La magnitud de la pérdida no es teórica. Investigaciones en otros contextos cacaoteros han estimado pérdidas de rendimiento de hasta 35.9% a causa de la Moniliasis y la Escoba de Bruja, lo que puede significar un promedio de USD 1,042 por productor anualmente en asociaciones pequeñas (Dialnet, 2023). En el VRAEM, donde la productividad promedio ya es baja (entre 600 y 800 kg/ha), el impacto de la moniliasis sobre los ingresos es catastrófico, especialmente cuando se devalúa el precio de venta en el campo. Si a esto se suma una disminución general del 3.1% en la producción total de cacao en el VRAEM en 2023 (PRODUCE, 2024), se configura un escenario de alta vulnerabilidad para las más de 700 mil familias agricultoras que dependen de esta cadena productiva a nivel nacional. La falta de inversión en mitigación es, de hecho, un subsidio a la vulnerabilidad y un riesgo para la estabilidad social.
La crisis exige una Agenda de Estado inmediata con enfoque de innovación y resiliencia para el VRAEM que bien podrían resumirse donde, el Estado, a través del INIA, debe declarar prioritaria la investigación para el desarrollo y propagación masiva de clones de cacao que combinen la calidad de aroma peruano con la resistencia a la Moniliasis y la adaptación al estrés hídrico-térmico. El presupuesto para mejoramiento genético no debe ser un gasto corriente, sino una inversión estratégica de seguridad alimentaria y económica.

Asimismo, para contrarrestar la sequía y estabilizar el rendimiento, se necesita un programa nacional que subsidie la instalación de sistemas de riego por goteo en el VRAEM. Esto debe ir de la mano con la promoción de Sistemas Agroforestales (SAF), que brindan sombra, conservan la humedad del suelo y crean amortiguadores climáticos, migrando del monocultivo insostenible.
En esta misma línea se debe crear una red de extensionistas agrícolas profesionales que utilicen la data geoespacial del SENAMHI y SENASA para emitir alertas tempranas de riesgo de Moniliasis y brindar asistencia técnica focalizada en el manejo integrado de plagas (podas sanitarias, uso de biofungicidas), directamente en las comunidades.
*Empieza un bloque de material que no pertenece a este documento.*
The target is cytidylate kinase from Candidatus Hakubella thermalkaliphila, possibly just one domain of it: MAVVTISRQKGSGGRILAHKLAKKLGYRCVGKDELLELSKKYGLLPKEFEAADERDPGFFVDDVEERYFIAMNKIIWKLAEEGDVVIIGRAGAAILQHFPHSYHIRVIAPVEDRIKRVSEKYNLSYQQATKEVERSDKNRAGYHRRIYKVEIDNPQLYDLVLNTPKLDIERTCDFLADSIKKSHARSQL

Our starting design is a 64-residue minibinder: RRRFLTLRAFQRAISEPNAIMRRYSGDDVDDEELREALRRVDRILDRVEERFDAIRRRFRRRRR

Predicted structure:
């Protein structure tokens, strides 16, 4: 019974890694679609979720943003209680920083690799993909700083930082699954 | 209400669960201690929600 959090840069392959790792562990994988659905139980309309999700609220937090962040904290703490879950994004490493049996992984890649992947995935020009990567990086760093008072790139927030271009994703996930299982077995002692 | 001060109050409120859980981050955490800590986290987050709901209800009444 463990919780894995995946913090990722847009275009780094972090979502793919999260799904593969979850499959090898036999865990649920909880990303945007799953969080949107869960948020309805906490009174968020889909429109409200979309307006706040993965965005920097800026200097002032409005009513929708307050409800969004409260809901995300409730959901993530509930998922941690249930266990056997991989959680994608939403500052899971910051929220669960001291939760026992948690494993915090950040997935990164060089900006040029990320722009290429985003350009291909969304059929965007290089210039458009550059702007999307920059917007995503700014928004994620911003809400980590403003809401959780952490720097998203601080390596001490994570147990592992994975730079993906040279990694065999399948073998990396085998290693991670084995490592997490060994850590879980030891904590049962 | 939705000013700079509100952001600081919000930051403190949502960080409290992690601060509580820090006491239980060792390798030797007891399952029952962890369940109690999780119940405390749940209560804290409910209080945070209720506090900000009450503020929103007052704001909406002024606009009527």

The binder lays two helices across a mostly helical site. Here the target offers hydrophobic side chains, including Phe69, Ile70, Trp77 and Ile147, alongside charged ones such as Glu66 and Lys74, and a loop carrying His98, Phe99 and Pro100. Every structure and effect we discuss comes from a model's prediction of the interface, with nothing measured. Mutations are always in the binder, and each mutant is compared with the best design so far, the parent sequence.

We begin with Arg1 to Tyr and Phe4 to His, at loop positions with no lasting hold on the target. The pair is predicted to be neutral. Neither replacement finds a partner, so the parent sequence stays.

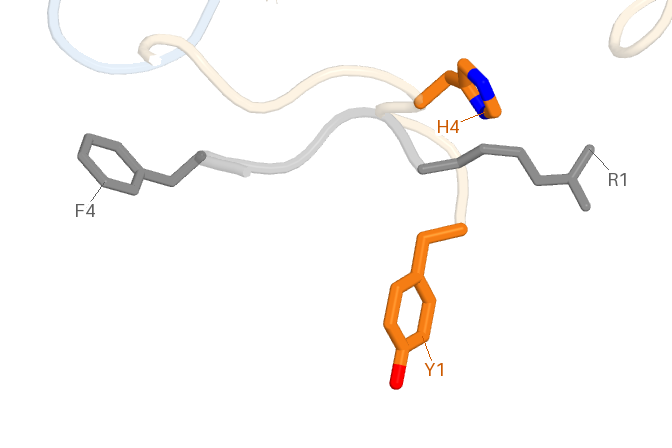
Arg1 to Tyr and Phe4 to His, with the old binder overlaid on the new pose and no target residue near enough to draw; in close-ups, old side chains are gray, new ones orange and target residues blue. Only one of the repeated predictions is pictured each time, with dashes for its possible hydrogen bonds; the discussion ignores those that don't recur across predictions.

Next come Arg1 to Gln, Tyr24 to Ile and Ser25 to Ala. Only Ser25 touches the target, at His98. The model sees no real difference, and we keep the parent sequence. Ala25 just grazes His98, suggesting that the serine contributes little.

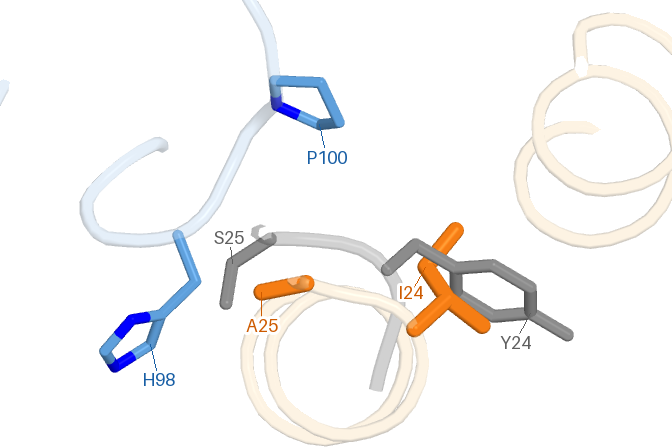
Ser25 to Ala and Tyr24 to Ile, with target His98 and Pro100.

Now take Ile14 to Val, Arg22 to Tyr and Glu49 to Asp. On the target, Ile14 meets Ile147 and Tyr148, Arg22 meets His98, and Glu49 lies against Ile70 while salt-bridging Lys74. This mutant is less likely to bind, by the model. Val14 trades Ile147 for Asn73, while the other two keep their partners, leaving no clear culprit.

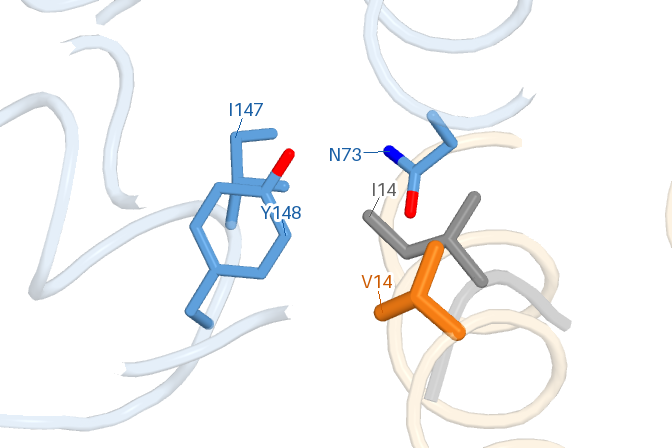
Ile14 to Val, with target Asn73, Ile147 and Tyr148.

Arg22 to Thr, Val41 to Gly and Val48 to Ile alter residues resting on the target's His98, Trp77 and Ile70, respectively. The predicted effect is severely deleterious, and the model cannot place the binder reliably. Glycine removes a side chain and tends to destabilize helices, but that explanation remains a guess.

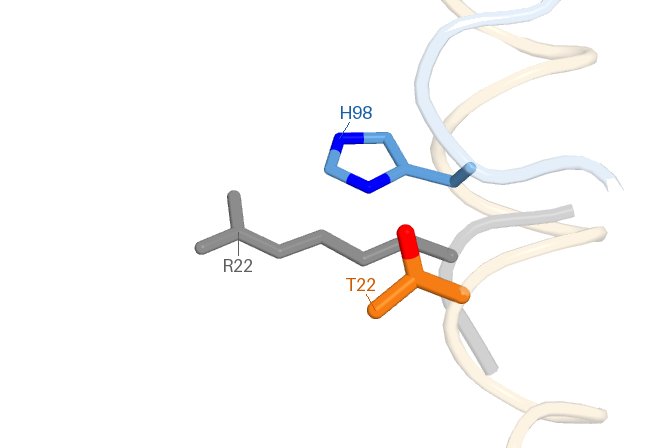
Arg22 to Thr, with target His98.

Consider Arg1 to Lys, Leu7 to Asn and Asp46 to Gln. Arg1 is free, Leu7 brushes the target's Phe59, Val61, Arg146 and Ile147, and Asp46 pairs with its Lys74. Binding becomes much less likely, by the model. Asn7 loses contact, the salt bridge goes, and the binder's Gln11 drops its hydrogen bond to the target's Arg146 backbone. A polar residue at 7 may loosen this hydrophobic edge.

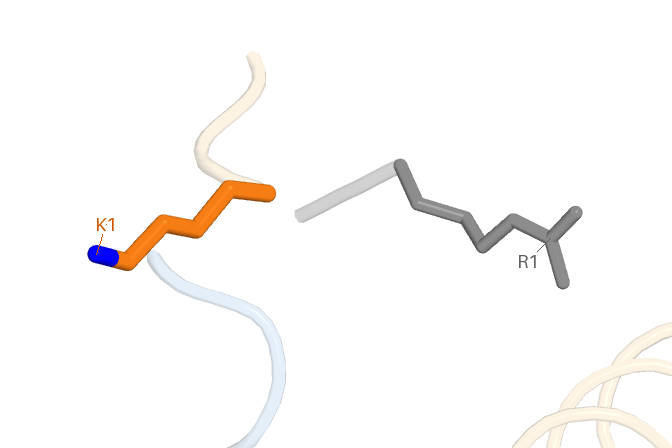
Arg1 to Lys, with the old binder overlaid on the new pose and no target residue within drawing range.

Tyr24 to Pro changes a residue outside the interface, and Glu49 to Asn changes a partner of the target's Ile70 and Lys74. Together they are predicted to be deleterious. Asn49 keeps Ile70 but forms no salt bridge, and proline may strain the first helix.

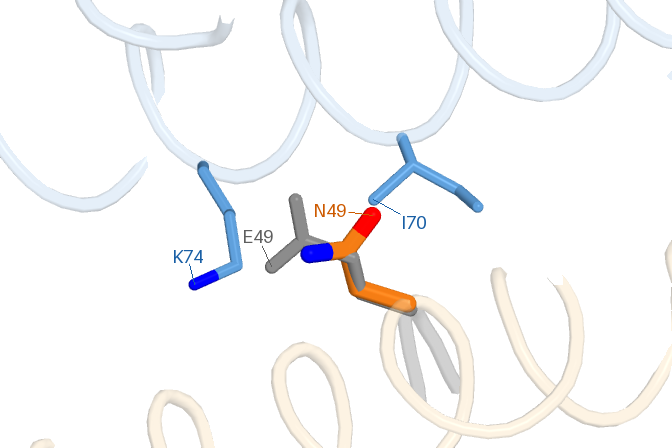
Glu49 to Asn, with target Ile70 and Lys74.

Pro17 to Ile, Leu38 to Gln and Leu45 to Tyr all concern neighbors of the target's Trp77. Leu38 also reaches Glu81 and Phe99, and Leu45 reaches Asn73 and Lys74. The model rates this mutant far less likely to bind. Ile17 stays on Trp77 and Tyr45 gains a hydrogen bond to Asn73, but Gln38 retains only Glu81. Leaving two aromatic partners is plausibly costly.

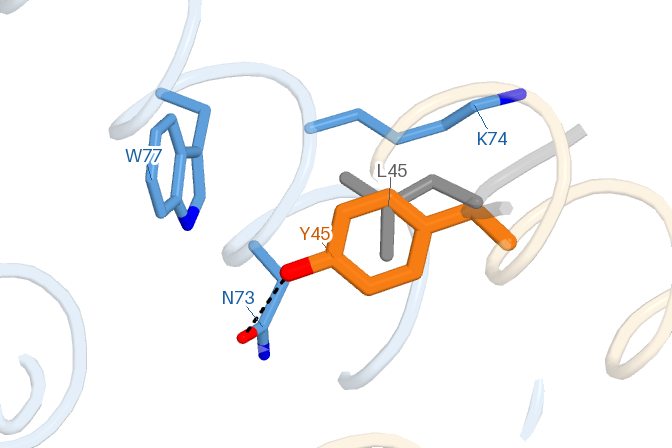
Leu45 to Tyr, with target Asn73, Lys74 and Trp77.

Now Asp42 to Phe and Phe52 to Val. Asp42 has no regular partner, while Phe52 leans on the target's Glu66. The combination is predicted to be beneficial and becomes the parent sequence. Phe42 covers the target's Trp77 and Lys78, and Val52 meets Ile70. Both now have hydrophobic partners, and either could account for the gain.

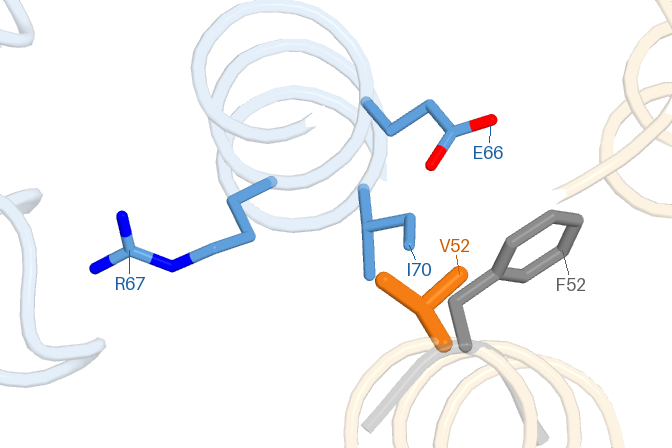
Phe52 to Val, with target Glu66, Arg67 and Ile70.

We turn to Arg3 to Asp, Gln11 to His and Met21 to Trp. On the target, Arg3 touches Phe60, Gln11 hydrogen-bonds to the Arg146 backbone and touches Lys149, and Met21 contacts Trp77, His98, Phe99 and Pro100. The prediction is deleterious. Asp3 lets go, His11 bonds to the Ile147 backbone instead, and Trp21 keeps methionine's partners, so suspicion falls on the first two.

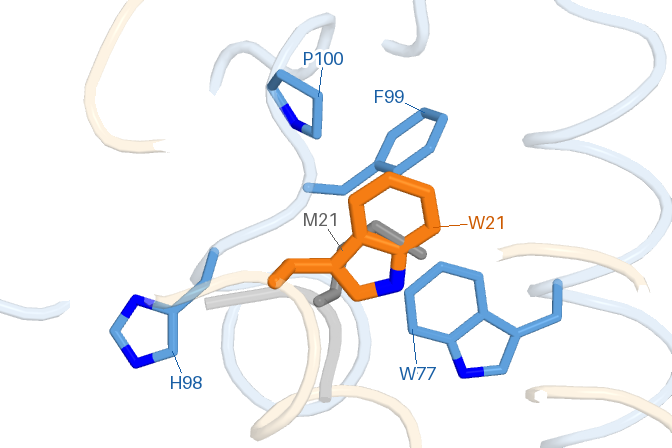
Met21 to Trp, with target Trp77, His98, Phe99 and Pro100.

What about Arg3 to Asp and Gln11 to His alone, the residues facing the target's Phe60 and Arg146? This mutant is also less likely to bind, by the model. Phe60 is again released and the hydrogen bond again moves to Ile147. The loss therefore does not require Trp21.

También se debe establecer un Fondo Nacional del Cacao (FONACAO) con recursos destinados a financiar la renovación de plantaciones viejas o altamente afectadas, proporcionando el material genético resistente desarrollado por el INIA y créditos blandos para el periodo no productivo de las nuevas plantas.
Aprovechar la declaratoria del VRAEM como zona de interés nacional (DS) para impulsar una política que garantice un precio base diferenciado y más justo para el cacao que cumpla con estándares de calidad y sostenibilidad, vinculándolo a la trazabilidad y certificación que exigen los mercados premium internacionales.
La inacción del Estado frente a esta triple amenaza —Clima, Plaga y Pérdida Económica— es una sentencia para el productor del VRAEM. Las organizaciones cacaoteras están demostrando un liderazgo impresionante en calidad, ganando premios internacionales, pero no pueden solas contra la naturaleza y la falta de soporte científico. Lo que está en juego no es solo una commodity, sino un proyecto de vida para sacar a miles de familias de la economía ilegal.
El desafío es claro: debemos dejar de ser exportadores de materia prima y convertirnos en exportadores de conocimiento y resiliencia cacaotera. Solo una inversión masiva y sostenida en innovación puede blindar el VRAEM y la Amazonía peruana de un colapso productivo. La hora de la inversión estratégica en el campo, no de los paliativos, ha llegado.